BULL!
One of the first things I wrote for  publication (back in the late ‘60s), it’s a short story for boys. The editor rejected it for “implied profanity”.

c.2005

by

John W. Cowart

I looked down at the corner of my bulletin sticking out from the pages of the hymnal. Without thinking about it I sketched a snorting bull in the margin of the bulletin. This emblem silently protested what the preacher was saying. Bull! It just didn’t make sense.

Actually that pastor is ok. But this morning I disagreed with his main point, but what could I do? In church you just have to sit there and take whatever he dishes out and you don’t have a chance to say anything about it. My way of getting around this is to doodle in the margin of the church bulletin.
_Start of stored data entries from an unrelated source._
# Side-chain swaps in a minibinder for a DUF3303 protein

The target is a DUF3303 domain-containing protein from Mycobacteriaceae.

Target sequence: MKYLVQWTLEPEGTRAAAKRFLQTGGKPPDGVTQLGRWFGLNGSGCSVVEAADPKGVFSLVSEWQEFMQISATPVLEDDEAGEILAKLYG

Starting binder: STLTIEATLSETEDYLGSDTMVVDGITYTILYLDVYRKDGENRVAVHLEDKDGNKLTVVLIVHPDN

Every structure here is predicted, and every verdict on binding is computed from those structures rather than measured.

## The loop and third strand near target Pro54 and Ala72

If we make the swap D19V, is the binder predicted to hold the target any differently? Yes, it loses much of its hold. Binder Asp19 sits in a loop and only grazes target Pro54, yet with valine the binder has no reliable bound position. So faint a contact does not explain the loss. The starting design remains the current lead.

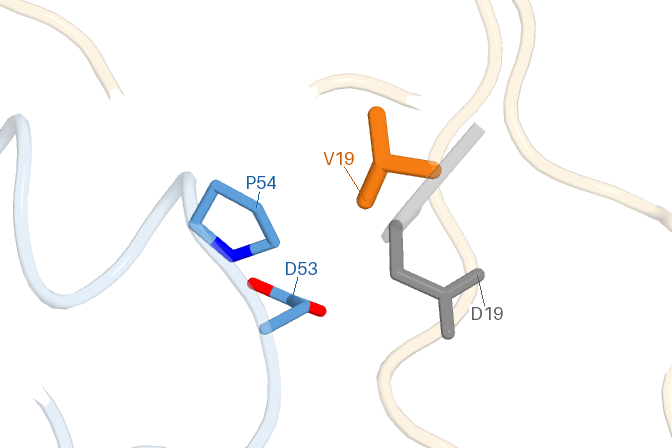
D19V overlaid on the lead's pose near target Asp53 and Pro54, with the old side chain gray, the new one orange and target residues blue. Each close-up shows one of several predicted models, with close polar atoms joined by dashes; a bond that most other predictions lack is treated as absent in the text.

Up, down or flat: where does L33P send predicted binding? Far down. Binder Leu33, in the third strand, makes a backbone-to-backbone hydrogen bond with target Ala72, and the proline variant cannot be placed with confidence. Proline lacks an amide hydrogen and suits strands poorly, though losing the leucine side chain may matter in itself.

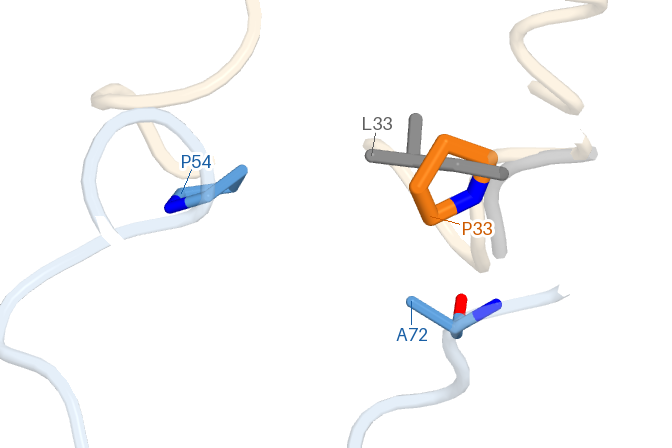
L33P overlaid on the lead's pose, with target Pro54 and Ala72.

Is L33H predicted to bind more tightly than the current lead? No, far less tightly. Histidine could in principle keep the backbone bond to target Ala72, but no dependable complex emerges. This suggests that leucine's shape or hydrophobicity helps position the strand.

I don’t sit with my parents so I can get away with it.

 Pastor was saying that since we are Christians  we should not let sin have any more dominion over us – whatever that means. It doesn’t make sense to me. I wish he’d stick to telling Bible stories and stay away from this abstract stuff.

After service my dad asked what I thought of the sermon and I said, “OK, I guess”. No sense saying what I really thought and causing some big hassle. Dad thinks this preacher is great.
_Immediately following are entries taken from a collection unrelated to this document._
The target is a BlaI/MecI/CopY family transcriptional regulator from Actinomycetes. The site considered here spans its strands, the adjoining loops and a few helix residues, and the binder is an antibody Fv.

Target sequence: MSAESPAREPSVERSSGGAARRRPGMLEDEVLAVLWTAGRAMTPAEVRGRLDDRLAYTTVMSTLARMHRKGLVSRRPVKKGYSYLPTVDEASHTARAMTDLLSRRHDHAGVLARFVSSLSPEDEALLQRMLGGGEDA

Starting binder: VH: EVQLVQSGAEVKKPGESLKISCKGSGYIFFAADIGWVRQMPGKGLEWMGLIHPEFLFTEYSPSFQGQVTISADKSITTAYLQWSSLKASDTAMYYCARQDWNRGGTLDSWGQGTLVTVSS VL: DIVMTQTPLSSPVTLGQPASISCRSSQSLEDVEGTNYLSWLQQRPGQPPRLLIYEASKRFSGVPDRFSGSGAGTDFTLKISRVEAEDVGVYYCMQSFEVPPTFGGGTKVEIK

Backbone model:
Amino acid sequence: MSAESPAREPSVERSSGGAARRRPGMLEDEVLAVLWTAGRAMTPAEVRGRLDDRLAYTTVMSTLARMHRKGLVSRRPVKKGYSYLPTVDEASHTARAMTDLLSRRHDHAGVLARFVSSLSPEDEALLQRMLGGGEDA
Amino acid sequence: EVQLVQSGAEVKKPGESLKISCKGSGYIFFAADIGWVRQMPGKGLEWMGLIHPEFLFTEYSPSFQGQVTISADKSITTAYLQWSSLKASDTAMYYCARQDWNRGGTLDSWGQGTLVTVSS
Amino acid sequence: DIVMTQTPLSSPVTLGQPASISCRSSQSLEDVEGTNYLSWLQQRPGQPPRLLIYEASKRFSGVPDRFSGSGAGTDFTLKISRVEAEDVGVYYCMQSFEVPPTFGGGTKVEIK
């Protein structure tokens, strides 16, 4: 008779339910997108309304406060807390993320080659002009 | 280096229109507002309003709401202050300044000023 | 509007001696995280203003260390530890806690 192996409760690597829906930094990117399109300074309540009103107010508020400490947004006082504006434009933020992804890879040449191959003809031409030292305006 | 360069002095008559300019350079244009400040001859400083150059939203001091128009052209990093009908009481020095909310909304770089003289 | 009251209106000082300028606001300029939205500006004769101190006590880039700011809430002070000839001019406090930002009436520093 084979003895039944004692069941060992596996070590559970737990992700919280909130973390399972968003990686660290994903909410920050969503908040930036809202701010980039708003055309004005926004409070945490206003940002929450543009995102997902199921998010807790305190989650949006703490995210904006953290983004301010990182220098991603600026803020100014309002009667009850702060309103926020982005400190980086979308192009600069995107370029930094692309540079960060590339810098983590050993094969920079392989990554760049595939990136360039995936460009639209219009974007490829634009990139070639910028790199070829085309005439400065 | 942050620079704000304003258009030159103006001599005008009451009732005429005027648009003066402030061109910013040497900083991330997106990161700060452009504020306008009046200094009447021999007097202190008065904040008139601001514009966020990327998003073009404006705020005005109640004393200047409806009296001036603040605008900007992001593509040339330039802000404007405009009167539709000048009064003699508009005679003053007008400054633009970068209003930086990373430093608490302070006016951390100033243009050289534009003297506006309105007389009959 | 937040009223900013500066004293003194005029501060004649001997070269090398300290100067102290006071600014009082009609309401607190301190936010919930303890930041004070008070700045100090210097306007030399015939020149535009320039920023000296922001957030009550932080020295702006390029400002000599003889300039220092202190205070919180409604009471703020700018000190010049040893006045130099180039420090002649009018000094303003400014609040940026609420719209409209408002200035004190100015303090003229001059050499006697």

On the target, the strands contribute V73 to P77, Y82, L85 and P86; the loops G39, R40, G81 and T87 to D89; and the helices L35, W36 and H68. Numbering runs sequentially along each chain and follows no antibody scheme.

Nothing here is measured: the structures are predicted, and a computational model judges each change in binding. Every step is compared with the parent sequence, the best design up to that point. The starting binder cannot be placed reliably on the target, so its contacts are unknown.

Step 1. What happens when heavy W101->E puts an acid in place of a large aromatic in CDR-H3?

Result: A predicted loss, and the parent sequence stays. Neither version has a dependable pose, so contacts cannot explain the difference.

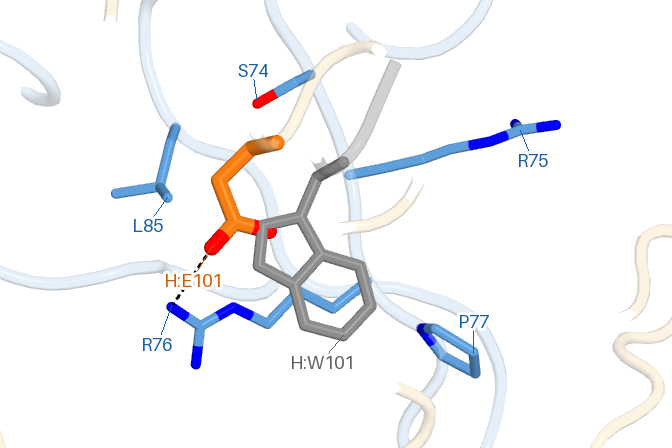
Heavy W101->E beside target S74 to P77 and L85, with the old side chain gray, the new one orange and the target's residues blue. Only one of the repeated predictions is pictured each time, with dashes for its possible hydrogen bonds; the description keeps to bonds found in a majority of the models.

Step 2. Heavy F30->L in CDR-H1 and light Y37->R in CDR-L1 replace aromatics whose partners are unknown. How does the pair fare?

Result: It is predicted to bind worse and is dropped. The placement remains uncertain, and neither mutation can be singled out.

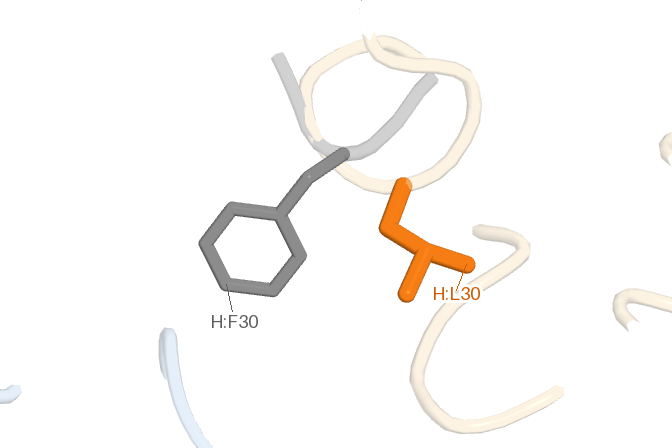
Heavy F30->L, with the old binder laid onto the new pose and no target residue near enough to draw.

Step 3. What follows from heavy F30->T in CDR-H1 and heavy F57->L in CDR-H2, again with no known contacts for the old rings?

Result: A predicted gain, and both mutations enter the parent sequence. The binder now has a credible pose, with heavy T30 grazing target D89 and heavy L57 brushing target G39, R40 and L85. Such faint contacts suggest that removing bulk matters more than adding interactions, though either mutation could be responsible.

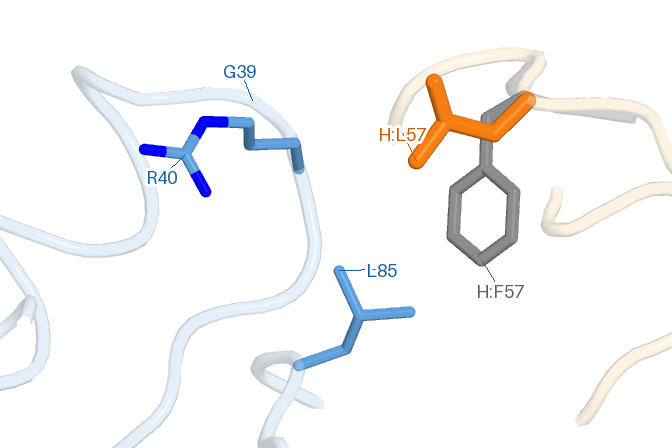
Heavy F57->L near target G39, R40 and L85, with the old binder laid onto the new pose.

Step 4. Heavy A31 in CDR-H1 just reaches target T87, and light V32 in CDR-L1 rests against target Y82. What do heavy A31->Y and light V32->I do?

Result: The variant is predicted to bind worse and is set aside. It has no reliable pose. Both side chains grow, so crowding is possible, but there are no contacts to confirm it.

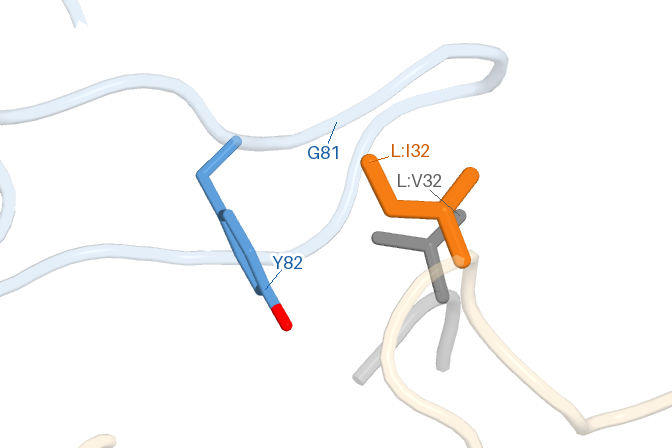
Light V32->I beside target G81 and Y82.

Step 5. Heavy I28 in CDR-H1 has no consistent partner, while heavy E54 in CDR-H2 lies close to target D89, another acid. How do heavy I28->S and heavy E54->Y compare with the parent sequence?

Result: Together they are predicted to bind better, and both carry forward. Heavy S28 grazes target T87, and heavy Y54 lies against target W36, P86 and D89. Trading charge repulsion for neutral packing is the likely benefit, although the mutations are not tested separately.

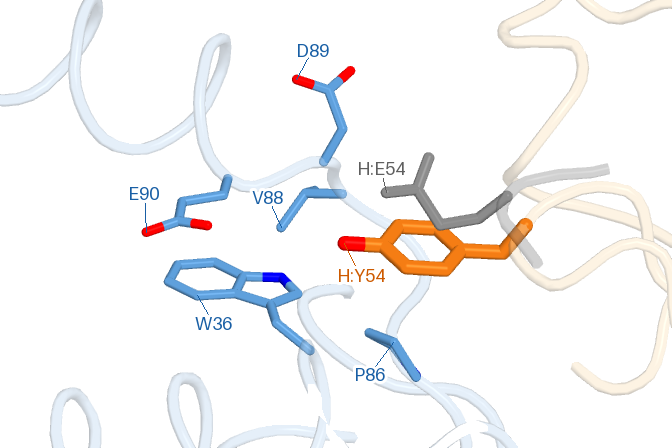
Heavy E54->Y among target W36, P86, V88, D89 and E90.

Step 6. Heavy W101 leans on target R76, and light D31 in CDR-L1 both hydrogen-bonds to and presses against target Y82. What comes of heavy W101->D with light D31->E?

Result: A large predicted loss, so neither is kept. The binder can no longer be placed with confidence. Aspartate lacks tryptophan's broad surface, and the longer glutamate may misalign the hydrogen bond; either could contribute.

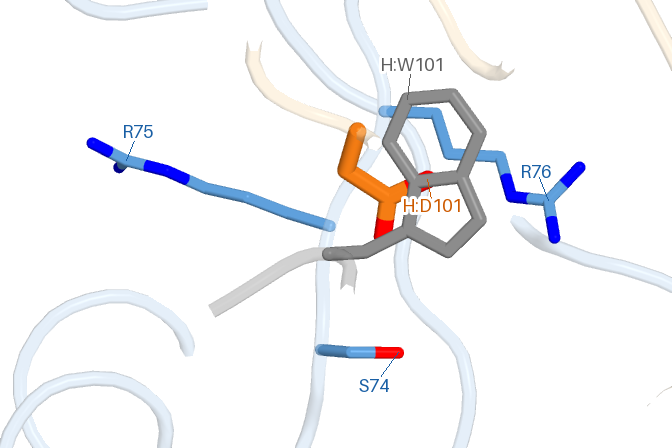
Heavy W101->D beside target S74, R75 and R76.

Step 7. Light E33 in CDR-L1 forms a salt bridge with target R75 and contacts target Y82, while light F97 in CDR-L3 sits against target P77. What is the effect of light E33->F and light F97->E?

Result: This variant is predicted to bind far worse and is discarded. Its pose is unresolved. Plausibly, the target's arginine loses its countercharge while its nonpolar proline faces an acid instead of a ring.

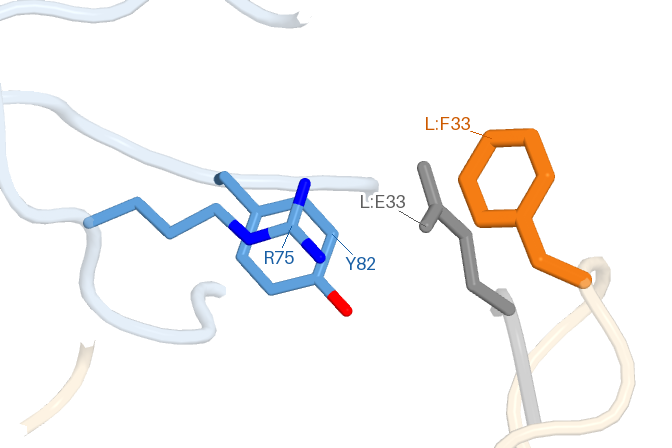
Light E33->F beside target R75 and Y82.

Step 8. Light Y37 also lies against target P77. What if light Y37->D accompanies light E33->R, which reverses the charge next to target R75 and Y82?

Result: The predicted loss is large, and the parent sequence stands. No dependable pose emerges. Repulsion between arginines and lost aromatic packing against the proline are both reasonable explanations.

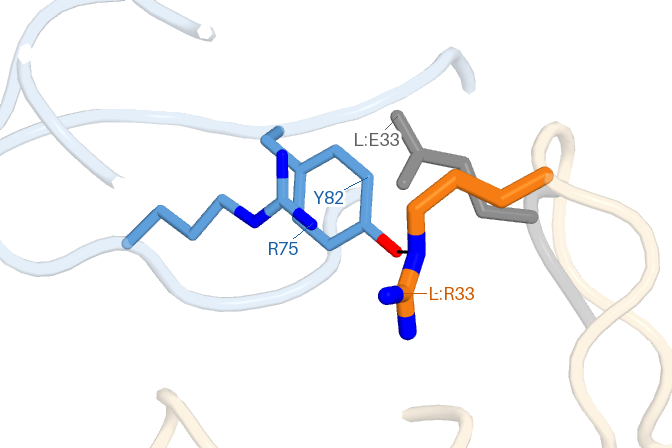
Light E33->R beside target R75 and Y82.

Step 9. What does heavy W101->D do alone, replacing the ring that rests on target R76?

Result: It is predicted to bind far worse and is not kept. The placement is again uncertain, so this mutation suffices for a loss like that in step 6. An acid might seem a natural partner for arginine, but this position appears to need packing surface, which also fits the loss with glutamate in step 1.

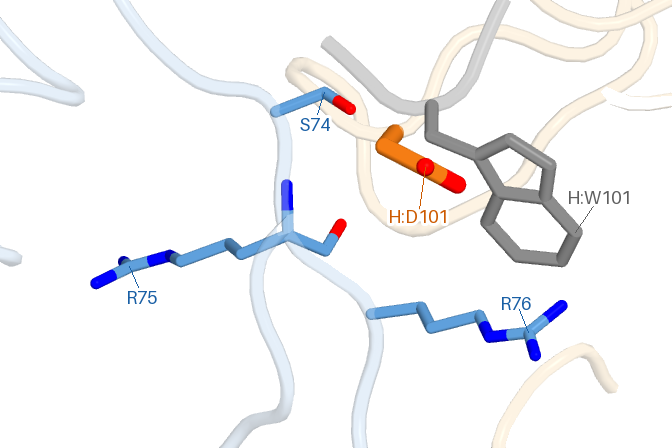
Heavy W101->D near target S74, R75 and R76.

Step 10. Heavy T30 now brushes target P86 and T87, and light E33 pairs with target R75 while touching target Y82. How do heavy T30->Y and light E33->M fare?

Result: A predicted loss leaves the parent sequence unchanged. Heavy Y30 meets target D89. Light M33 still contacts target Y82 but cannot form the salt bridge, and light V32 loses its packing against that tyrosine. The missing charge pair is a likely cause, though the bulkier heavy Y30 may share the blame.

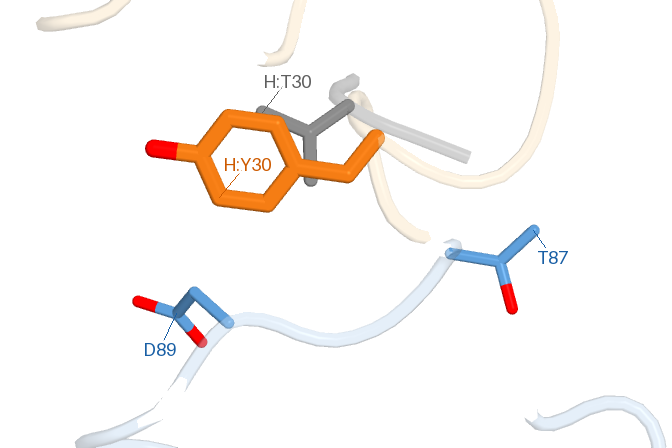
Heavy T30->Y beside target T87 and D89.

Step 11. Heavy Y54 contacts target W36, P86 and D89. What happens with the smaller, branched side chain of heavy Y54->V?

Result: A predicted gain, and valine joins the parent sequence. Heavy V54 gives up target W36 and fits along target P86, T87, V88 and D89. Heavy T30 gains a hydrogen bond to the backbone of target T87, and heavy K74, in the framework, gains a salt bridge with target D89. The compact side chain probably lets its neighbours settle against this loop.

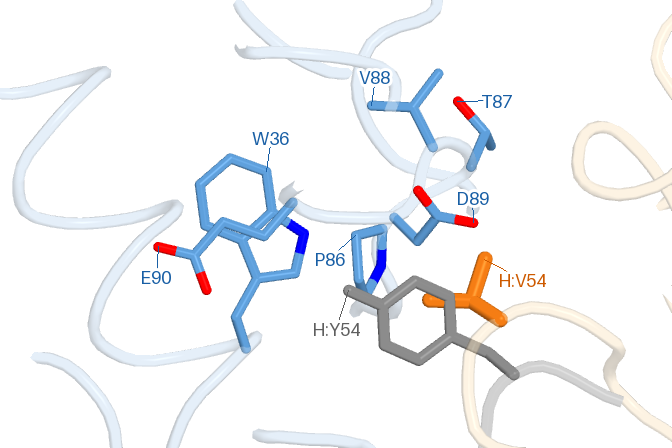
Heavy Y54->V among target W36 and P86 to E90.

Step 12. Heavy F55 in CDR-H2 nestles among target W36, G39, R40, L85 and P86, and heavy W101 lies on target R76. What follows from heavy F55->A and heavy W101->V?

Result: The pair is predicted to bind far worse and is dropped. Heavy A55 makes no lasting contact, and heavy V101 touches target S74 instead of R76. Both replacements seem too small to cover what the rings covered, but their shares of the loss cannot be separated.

Monday after school old Mrs. Morgan called. She’s this old lady who lives down the road from us. She rents out a couple of houses and I earn a few bucks doing odd jobs for her. She wanted me to move a chicken coop. No sweat. And she pays good. I trotted on down.

“It’s over on the next block, Harry,” she said. “It’s only a small cage and I want it moved over to my backyard. Put it behind the garage. It’s behind that yellow house – third one from the corner. You go on over; I’ll be over there after while”.

So off I went not even suspecting all the hustle that was coming.

When I got to the yellow house, I strolled around back but I didn’t see anything that looked like a chicken coop. The only thing there was a dog house, a rickety tool shed and a couple of angle-iron poles sticking up in the ground with some chicken wire stretched between them, piece of plywood propped on top for a roof. Nothing to it. But I supposed that was the coop Mrs. Morgan wanted moved. I started to rummage around in the tool shed looking for something to pull up the posts with when I heard this woman yell, “Sic ‘em, King”!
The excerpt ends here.